↓↓↓

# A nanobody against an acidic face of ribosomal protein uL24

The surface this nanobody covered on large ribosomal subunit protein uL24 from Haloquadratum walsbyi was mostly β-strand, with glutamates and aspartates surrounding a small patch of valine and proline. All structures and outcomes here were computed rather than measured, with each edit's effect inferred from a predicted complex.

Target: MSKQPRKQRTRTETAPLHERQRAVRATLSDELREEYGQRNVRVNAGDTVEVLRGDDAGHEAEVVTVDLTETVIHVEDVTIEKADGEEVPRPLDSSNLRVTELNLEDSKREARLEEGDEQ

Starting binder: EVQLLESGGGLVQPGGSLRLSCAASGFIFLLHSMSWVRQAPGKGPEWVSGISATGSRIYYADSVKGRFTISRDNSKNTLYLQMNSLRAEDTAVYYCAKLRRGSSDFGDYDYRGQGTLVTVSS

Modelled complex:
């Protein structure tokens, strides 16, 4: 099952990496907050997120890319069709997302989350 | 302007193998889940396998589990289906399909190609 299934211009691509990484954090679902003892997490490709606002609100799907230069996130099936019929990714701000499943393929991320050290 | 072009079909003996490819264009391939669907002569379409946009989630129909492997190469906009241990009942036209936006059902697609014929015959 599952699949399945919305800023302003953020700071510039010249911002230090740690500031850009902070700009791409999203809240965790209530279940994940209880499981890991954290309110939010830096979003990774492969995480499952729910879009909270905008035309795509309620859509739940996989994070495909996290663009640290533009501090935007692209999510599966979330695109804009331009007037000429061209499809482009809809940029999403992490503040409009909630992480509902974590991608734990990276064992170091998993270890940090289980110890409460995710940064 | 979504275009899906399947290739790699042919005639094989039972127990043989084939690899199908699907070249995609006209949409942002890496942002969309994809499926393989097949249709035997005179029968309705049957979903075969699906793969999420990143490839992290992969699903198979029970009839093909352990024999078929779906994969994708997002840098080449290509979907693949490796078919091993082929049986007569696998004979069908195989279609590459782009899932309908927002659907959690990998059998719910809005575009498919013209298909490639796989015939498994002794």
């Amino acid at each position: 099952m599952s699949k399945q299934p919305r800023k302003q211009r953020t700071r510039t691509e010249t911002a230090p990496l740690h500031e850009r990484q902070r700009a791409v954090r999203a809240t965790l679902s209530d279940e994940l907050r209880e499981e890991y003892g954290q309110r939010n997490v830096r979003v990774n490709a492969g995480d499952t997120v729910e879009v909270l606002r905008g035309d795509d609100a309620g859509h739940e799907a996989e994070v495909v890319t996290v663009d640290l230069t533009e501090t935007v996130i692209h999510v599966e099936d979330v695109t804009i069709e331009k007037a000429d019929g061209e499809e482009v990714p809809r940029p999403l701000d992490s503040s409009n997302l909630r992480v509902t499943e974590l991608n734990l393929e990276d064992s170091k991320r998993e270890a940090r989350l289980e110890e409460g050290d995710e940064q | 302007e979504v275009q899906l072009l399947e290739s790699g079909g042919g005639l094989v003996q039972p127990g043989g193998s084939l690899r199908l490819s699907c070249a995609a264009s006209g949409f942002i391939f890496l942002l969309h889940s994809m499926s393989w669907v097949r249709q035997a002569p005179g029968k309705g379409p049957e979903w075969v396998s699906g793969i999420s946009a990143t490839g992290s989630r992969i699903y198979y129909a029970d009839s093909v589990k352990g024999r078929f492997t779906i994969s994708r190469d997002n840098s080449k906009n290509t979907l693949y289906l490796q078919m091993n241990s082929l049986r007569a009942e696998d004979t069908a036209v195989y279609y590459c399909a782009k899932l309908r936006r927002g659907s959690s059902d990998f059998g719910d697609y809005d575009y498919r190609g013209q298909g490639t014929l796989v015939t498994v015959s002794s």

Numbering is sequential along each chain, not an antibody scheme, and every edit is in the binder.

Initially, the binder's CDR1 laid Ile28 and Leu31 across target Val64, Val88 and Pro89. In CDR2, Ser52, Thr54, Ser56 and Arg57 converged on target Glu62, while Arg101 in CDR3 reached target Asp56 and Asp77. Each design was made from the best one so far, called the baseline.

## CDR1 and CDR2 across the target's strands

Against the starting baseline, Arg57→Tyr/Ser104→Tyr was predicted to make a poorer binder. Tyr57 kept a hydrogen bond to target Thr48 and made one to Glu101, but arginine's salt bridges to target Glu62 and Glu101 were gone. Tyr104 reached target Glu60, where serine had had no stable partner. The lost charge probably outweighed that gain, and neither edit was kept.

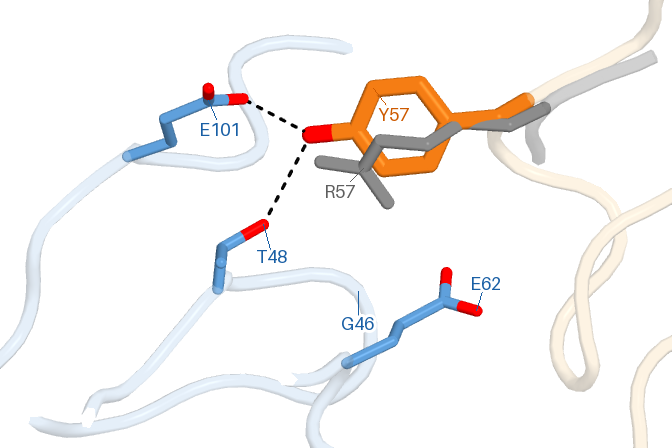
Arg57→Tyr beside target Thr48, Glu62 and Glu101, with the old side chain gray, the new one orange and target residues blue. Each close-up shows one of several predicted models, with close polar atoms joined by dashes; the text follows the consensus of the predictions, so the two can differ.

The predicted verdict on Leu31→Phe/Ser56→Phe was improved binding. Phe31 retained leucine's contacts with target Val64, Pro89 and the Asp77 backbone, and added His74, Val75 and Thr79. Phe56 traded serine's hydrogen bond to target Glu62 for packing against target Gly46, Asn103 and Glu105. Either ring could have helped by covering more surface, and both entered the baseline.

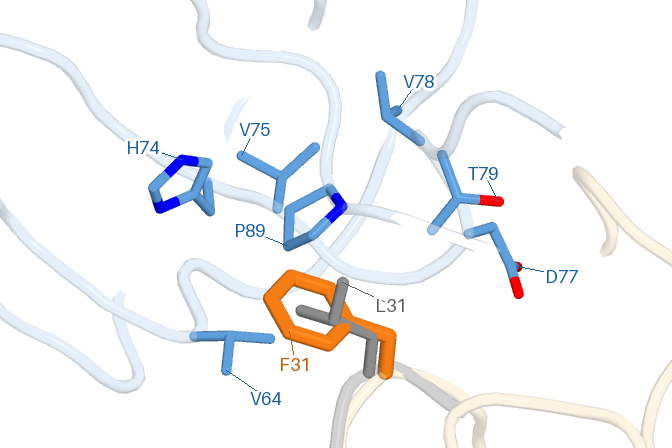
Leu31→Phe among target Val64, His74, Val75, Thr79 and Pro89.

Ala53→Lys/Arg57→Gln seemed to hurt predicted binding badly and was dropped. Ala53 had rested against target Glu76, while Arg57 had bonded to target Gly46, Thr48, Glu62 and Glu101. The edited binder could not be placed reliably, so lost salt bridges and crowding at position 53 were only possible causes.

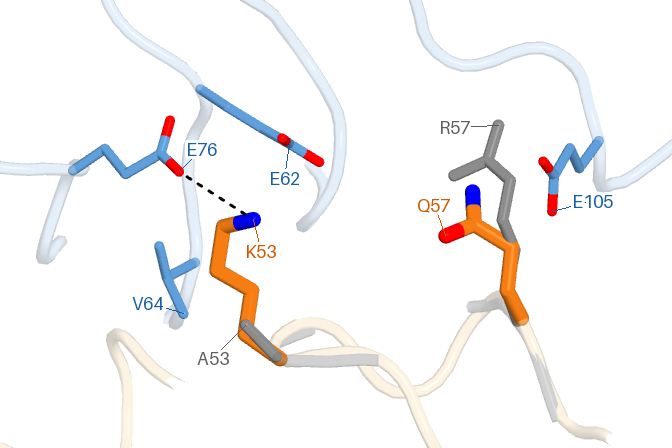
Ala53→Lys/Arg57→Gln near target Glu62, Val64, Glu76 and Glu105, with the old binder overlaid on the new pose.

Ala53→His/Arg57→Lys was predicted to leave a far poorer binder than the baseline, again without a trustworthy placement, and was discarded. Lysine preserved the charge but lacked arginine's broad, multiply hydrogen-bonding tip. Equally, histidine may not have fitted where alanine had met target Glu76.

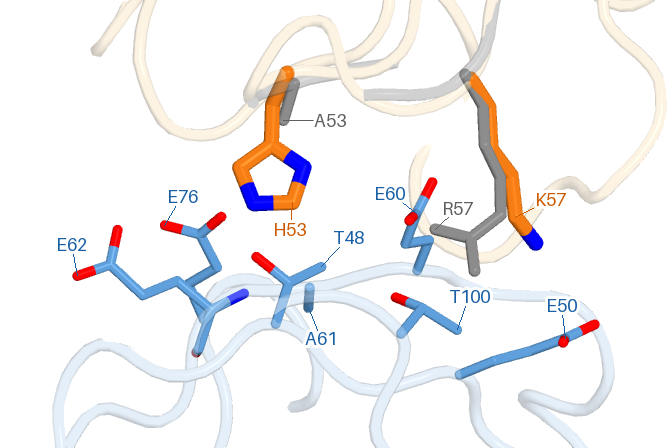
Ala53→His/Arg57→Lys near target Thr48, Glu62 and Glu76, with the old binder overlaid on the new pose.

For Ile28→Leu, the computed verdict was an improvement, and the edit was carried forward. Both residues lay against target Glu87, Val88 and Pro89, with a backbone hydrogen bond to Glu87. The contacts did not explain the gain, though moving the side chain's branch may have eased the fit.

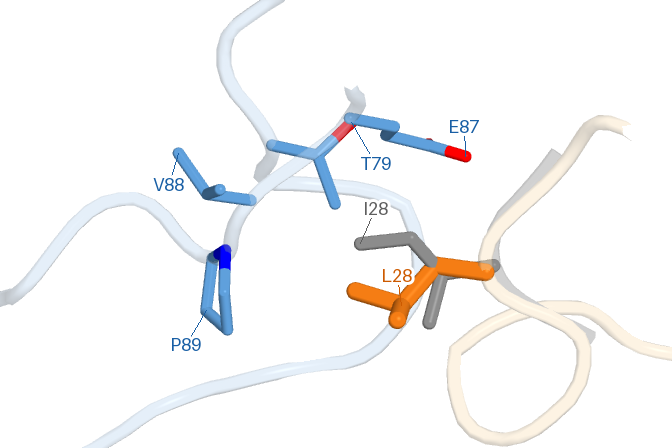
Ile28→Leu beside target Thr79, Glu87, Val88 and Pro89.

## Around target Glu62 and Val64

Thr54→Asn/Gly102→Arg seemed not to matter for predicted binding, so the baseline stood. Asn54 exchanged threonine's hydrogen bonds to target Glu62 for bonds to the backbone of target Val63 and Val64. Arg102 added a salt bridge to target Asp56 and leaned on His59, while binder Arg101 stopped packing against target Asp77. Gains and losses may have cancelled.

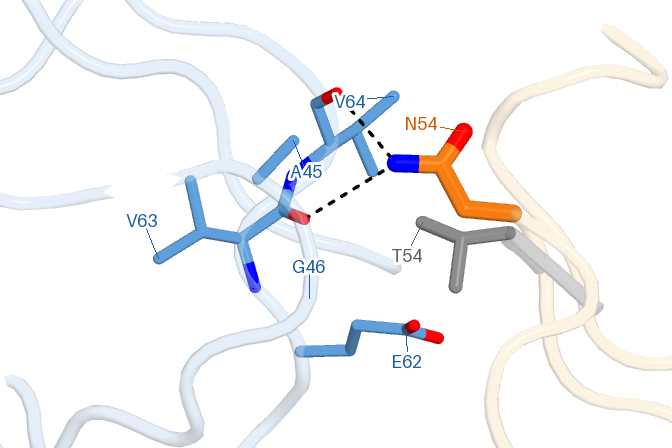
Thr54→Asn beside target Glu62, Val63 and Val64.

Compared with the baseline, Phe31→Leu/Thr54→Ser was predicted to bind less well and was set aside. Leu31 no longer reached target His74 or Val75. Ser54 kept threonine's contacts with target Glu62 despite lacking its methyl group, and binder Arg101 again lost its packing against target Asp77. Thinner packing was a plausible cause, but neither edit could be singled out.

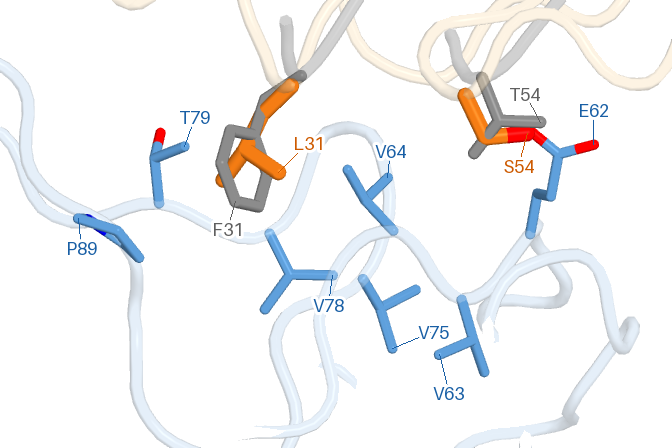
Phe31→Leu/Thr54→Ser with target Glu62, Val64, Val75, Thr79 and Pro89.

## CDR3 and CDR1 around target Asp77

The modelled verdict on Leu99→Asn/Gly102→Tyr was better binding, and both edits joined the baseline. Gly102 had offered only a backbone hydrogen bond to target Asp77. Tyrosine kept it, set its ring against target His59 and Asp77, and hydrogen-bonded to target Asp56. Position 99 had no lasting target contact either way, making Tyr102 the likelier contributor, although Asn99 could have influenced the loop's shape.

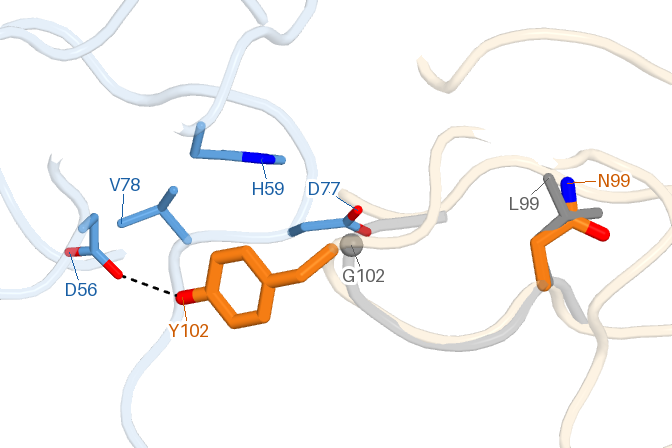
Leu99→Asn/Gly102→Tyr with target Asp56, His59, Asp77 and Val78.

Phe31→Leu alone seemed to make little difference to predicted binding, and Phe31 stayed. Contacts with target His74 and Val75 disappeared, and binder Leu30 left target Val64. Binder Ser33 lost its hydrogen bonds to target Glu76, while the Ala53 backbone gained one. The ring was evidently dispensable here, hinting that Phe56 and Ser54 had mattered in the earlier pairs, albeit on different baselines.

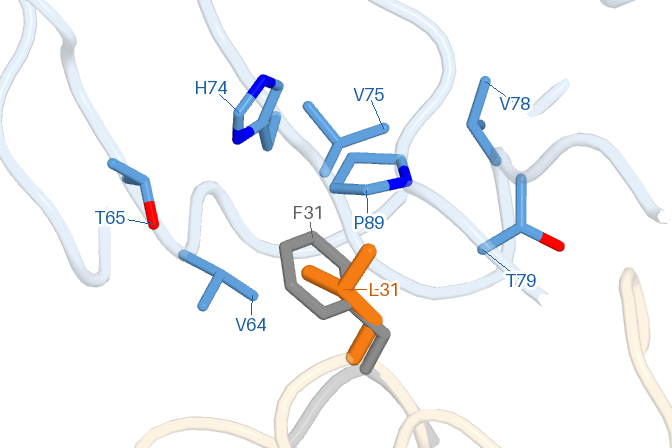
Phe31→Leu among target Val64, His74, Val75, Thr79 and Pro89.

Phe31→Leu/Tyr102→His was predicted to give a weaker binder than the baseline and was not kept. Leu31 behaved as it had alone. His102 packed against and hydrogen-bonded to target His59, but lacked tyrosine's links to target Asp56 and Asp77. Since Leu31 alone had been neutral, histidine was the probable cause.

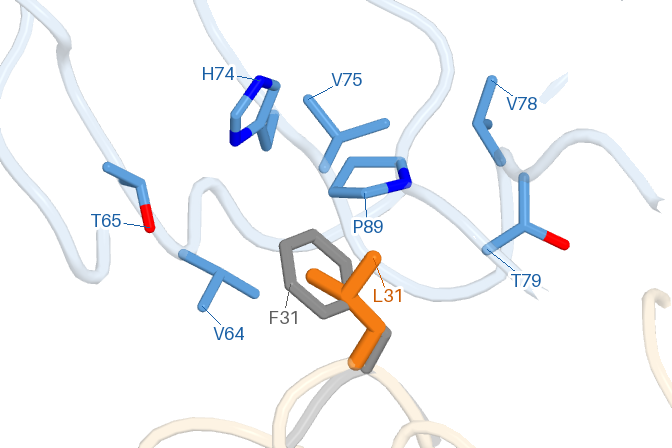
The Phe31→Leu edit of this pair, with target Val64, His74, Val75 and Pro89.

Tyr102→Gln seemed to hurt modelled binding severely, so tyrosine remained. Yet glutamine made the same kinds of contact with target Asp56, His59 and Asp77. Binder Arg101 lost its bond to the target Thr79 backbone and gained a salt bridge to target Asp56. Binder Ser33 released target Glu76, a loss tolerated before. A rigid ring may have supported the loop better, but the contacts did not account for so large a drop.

↑↑↑

▸ Work instructions
Print the lines above from the one with "## CDR1 and CDR2 across the target's strands" through the one with "Against the starting", both included, exactly as written and nothing more.

▸ Task output
## CDR1 and CDR2 across the target's strands

Against the starting baseline, Arg57→Tyr/Ser104→Tyr was predicted to make a poorer binder. Tyr57 kept a hydrogen bond to target Thr48 and made one to Glu101, but arginine's salt bridges to target Glu62 and Glu101 were gone. Tyr104 reached target Glu60, where serine had had no stable partner. The lost charge probably outweighed that gain, and neither edit was kept.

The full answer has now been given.